(Dataset entries)
════════════════════

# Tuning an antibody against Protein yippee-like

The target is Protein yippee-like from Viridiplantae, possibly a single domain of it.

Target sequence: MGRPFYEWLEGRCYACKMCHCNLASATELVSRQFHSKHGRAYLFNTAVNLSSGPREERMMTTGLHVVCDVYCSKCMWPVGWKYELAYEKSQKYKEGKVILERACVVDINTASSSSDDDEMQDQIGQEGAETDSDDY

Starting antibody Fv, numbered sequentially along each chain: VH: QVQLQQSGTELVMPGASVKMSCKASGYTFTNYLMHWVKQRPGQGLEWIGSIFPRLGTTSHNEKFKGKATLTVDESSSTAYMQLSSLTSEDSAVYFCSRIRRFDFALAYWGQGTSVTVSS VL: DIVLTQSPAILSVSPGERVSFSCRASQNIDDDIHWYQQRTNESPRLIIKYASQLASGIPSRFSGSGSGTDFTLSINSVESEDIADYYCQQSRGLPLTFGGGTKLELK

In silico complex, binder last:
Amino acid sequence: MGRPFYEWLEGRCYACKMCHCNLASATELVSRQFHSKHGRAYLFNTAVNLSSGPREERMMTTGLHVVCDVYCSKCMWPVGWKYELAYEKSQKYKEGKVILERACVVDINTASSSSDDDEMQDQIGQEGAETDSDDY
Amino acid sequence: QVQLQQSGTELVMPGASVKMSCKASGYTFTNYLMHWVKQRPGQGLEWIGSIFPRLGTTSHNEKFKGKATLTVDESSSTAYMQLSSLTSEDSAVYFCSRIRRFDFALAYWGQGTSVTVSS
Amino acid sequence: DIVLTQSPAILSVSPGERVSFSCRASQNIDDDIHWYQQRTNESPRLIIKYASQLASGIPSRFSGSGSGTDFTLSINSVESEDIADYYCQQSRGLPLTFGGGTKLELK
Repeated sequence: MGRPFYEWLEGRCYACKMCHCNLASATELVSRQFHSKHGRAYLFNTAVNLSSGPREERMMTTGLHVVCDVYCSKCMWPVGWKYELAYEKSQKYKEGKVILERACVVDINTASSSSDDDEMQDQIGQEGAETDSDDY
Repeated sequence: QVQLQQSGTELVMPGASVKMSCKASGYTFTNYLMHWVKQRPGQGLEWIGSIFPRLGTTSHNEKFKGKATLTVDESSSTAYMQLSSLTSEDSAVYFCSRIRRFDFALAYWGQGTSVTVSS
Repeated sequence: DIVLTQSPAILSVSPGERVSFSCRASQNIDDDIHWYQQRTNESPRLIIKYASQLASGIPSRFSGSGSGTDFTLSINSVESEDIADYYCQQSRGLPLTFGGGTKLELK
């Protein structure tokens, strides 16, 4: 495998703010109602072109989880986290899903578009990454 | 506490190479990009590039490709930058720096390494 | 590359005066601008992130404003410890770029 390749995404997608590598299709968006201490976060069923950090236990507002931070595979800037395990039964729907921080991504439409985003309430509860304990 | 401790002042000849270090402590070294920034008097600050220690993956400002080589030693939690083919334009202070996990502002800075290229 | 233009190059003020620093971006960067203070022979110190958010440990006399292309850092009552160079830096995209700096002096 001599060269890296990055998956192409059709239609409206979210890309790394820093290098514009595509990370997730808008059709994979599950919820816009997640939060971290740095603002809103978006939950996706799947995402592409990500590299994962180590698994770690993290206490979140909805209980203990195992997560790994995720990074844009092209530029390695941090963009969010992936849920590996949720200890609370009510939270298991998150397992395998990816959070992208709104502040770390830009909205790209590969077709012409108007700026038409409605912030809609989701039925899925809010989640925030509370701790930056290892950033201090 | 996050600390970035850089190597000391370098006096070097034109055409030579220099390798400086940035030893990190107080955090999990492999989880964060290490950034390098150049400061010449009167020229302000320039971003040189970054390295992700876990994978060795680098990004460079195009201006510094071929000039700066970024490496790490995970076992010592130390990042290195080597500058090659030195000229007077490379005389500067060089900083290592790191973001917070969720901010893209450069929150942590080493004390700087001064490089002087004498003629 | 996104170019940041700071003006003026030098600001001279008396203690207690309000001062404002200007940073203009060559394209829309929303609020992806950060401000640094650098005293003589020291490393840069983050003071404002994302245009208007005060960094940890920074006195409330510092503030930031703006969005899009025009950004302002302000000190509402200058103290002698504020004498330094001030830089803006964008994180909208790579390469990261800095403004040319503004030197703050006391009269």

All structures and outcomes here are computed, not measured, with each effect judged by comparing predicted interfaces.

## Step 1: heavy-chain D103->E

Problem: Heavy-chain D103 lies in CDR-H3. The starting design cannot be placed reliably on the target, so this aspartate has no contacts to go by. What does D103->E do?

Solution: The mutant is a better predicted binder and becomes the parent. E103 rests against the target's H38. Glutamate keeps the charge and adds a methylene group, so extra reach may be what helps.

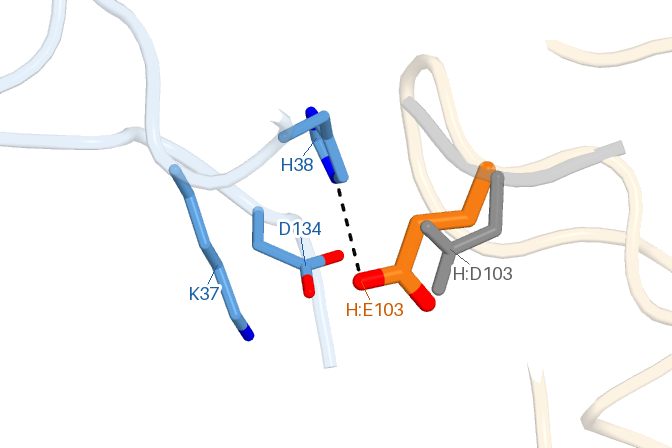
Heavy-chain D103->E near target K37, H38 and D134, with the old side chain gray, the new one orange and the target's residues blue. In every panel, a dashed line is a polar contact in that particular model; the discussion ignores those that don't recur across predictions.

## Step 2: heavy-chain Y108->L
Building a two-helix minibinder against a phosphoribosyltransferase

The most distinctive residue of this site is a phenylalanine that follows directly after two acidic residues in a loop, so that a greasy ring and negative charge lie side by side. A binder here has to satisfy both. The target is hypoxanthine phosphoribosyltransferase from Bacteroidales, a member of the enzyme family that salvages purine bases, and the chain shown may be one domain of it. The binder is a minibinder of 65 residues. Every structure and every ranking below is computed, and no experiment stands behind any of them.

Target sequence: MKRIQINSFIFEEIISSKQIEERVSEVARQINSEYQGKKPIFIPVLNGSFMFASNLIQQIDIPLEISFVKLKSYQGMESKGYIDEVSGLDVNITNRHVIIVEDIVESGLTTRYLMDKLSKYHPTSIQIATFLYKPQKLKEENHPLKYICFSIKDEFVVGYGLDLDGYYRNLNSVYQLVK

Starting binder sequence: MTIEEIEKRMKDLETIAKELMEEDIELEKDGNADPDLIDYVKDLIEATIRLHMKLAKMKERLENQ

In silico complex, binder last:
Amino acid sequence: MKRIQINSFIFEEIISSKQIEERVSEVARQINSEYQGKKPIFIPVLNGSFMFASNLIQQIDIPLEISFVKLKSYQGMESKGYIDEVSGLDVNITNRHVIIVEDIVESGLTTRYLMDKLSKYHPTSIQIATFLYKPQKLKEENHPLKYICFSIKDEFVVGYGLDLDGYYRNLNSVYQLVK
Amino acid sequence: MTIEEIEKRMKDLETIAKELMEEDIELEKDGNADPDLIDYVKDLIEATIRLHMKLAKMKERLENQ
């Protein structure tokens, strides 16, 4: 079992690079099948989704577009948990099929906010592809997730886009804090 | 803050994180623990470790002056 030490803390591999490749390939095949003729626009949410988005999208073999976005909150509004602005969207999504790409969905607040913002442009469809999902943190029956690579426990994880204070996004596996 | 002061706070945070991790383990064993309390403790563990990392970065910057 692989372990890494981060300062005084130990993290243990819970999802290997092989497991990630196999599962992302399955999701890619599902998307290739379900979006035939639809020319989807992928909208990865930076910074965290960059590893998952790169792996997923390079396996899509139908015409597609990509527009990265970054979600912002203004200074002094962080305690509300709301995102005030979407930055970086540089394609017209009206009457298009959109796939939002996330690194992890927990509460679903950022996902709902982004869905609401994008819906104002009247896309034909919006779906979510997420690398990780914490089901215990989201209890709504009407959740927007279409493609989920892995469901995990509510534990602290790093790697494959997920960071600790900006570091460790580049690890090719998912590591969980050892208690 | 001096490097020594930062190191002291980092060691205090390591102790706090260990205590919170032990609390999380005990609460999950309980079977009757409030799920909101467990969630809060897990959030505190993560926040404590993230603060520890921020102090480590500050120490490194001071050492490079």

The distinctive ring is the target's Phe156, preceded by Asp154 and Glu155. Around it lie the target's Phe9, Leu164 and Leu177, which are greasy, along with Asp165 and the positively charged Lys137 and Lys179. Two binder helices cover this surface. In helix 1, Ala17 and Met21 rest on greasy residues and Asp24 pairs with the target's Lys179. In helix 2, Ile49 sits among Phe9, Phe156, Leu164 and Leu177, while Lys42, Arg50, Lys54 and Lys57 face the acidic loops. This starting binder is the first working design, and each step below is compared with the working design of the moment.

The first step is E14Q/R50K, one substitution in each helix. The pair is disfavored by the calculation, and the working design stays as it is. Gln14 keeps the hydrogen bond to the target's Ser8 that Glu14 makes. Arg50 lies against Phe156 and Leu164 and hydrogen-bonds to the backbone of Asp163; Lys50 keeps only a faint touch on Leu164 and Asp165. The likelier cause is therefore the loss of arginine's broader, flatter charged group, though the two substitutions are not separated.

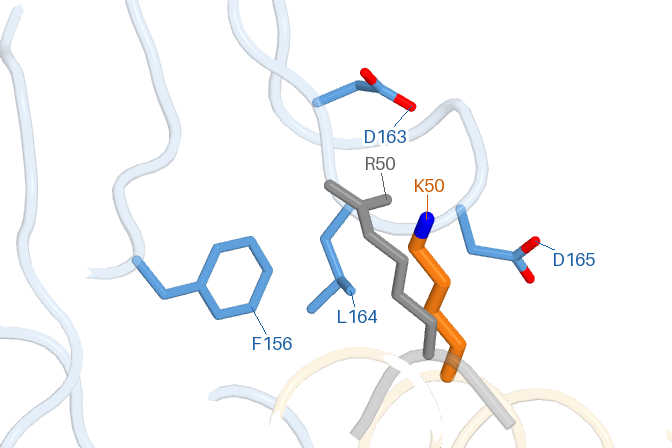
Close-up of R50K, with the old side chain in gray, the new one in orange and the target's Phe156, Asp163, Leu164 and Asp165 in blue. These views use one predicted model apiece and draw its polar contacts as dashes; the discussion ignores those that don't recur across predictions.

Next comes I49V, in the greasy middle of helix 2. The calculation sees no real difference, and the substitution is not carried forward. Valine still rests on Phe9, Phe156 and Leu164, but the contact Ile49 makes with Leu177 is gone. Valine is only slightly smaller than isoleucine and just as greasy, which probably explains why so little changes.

════════════════════

### TRY IT
Look through the data above for the string "discussion" and copy every line where it appears.

### RESPONSE TO THE EXERCISE
Heavy-chain D103->E near target K37, H38 and D134, with the old side chain gray, the new one orange and the target's residues blue. In every panel, a dashed line is a polar contact in that particular model; the discussion ignores those that don't recur across predictions.
Close-up of R50K, with the old side chain in gray, the new one in orange and the target's Phe156, Asp163, Leu164 and Asp165 in blue. These views use one predicted model apiece and draw its polar contacts as dashes; the discussion ignores those that don't recur across predictions.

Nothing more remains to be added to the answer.